Consider the relationship between the CTFT $X_a(\Omega)$ of $x_a(t)$ and the DTFT $X(e^{j\omega})$ of $x[n]$ for $\omega \in [-\pi,\pi]$
$$X(e^{j\omega}) = \frac{1}{T_s} X_a(\frac{\omega}{T_s})$$
Computation of $X(e^{j\omega})$ of $x[n]$ may require indefinetely long duration of $x[n]$, such as infinite duration if $x_a(t)$ is an ideal sine wave.
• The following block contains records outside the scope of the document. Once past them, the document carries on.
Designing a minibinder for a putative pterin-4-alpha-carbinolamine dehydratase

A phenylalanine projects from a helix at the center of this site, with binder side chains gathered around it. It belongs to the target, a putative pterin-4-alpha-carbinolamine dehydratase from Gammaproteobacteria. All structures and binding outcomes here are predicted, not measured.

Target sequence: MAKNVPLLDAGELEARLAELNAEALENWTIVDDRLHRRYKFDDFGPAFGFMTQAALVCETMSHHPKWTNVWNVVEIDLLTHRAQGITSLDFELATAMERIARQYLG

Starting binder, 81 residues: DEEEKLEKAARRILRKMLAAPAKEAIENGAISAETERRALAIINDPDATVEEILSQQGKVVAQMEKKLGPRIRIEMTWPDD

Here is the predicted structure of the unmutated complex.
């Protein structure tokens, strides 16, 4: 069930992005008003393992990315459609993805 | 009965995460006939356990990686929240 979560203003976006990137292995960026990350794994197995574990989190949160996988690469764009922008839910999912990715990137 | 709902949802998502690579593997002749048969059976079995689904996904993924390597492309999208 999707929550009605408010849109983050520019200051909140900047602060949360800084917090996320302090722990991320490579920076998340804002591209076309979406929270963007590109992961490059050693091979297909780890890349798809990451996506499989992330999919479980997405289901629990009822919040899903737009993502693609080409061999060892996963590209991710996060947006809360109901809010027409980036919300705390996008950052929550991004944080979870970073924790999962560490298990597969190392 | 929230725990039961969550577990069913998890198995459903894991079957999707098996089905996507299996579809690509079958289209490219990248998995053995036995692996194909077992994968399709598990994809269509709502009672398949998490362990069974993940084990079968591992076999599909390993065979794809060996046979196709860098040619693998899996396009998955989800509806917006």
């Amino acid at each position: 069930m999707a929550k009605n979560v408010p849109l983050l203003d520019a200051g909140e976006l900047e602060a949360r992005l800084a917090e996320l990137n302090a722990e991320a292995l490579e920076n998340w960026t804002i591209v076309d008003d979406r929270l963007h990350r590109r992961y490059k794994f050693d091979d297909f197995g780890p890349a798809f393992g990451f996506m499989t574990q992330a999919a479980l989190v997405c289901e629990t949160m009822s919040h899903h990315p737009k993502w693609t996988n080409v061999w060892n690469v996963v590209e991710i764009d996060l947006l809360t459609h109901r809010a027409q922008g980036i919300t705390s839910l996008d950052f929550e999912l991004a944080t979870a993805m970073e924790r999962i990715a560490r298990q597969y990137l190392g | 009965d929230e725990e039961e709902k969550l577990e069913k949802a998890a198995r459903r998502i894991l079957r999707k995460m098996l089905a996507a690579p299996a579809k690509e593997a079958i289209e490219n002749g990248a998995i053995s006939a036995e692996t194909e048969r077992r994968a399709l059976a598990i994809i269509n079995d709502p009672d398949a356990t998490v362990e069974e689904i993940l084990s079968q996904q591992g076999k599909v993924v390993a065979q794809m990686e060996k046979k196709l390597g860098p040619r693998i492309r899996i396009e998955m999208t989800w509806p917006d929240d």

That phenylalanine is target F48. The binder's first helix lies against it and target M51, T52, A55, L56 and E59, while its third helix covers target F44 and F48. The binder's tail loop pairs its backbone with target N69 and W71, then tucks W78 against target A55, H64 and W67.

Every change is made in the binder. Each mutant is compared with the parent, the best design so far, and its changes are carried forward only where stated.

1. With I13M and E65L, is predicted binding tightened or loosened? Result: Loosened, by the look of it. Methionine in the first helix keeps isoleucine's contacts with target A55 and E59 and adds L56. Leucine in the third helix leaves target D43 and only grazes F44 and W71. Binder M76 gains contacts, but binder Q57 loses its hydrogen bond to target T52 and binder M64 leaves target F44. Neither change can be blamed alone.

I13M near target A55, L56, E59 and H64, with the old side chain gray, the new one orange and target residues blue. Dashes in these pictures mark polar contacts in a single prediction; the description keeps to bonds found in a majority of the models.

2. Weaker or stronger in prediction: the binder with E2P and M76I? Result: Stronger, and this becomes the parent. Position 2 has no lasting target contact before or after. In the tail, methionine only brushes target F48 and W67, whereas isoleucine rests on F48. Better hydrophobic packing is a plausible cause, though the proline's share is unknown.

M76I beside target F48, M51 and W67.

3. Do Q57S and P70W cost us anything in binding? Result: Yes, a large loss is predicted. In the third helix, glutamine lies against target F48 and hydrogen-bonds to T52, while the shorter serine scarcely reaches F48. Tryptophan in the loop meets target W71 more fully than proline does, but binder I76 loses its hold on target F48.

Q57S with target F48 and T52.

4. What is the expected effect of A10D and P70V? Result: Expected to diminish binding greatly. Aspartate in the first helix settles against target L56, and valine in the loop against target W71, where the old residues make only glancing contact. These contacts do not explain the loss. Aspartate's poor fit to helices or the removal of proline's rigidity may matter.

And also $X(e^{j\omega})$ is a function with continuous domain of $\omega$. Thus it's not practical to compute the DTFT.
However, one can compute samples $X[k]$ of $X(e^{j\omega})$, known as the DFT of $x[n]$, defined over a finite length of $x[n]$ obtained by applying a window: $$v[n] = w[n]x[n]$$ where $w[n]$ is the window of length $L$.
The consequence of this windowing on the result of the computed spectrum is: $$V(e^{j\omega}) = \frac{1}{2\pi} X(e^{j\omega}) \star W(e^{j\omega}) $$
Computing the $N$-point DFT of the sequence $v[n]$ therefore provides the samples $V[k]$ of the result of the periodical convolution between the true spectrum $X(e^{j\omega})$ of $x[n]$ and the DTFT $W(e^{j\omega})$ of the window $w[n]$. Note that $N \geq L$.
For the specific example we have considered, $$x[n]=A\cos(\omega_0 n + \theta)$$ whose DTFT is $$X(e^{j\omega})= A\pi e^{j\theta} \delta(\omega-\omega_0) + A\pi e^{-j\theta} \delta(\omega+\omega_0)$$ a pair impulses weighted by $A\pi$.
And assuming a rectangular window of length $L$ for $w[n]$, its DTFT is: $$W(e^{j\omega})= \sum_{n=0}^{L-1} w[n] e^{-j\omega n} = e^{-j{\omega (L-1)/2}} \frac{\sin(\omega L / 2)}{\sin(\omega / 2)} $$ the result is $$V(e^{j\omega}) = 0.5 A e^{j\theta} W(e^{j(\omega - \omega_0)}) + 0.5 A e^{-j\theta} W(e^{j(\omega + \omega_0)})$$
Finally the DFT samples $V[k]$ are given by the following:
$$V[k] = V(e^{j\frac{2\pi k}{N} }) = 0.5 A e^{j\theta} W(e^{j(\frac{2\pi k}{N} - \omega_0)}) + 0.5 A e^{-j\theta} W(e^{j(\frac{2\pi k}{N} + \omega_0)}) $$
One peak peak of these DFT samples would occur for $\omega = \omega_0$ for some $k$ if $\frac{2\pi k}{N} = \omega_0$ is satisfied for an integer $N$ and $k$. Assuming $T_s$ ,$L$,$N$,and $\Omega_0$ are selected such that the equality is satisfied for some integer $k_0$, then the magnitude of the peak of the observed spectrum is:
$$ |V[k_0]| = | 0.5 A e^{j\theta} W(e^{j(0)}) + 0.5 A e^{-j\theta} W(e^{j(2\omega_0)}) | $$
Solving for $A$, the amplitude of the original analog signal whose spectrum analysis are after, yields:
$$A = \frac{2 |V[k_0]|}{|e^{j\theta} W(e^{j(0)}) + e^{-j\theta} W(e^{j(2\omega_0)}) |} $$
An approximation to this can be obtained by assuming, for the rectangular window, $W(e^{j 2\omega_0}) \approx 0$ and noting that $W(e^{j0}) = L$ : $$A \approx \frac{2 |V[k_0]|}{L}$$
If a window other than rectangular is used, formulation should be adjusted accordingly, specifically $W(0)$ being the sum of the window samples, which is $L$ for the rectangular window.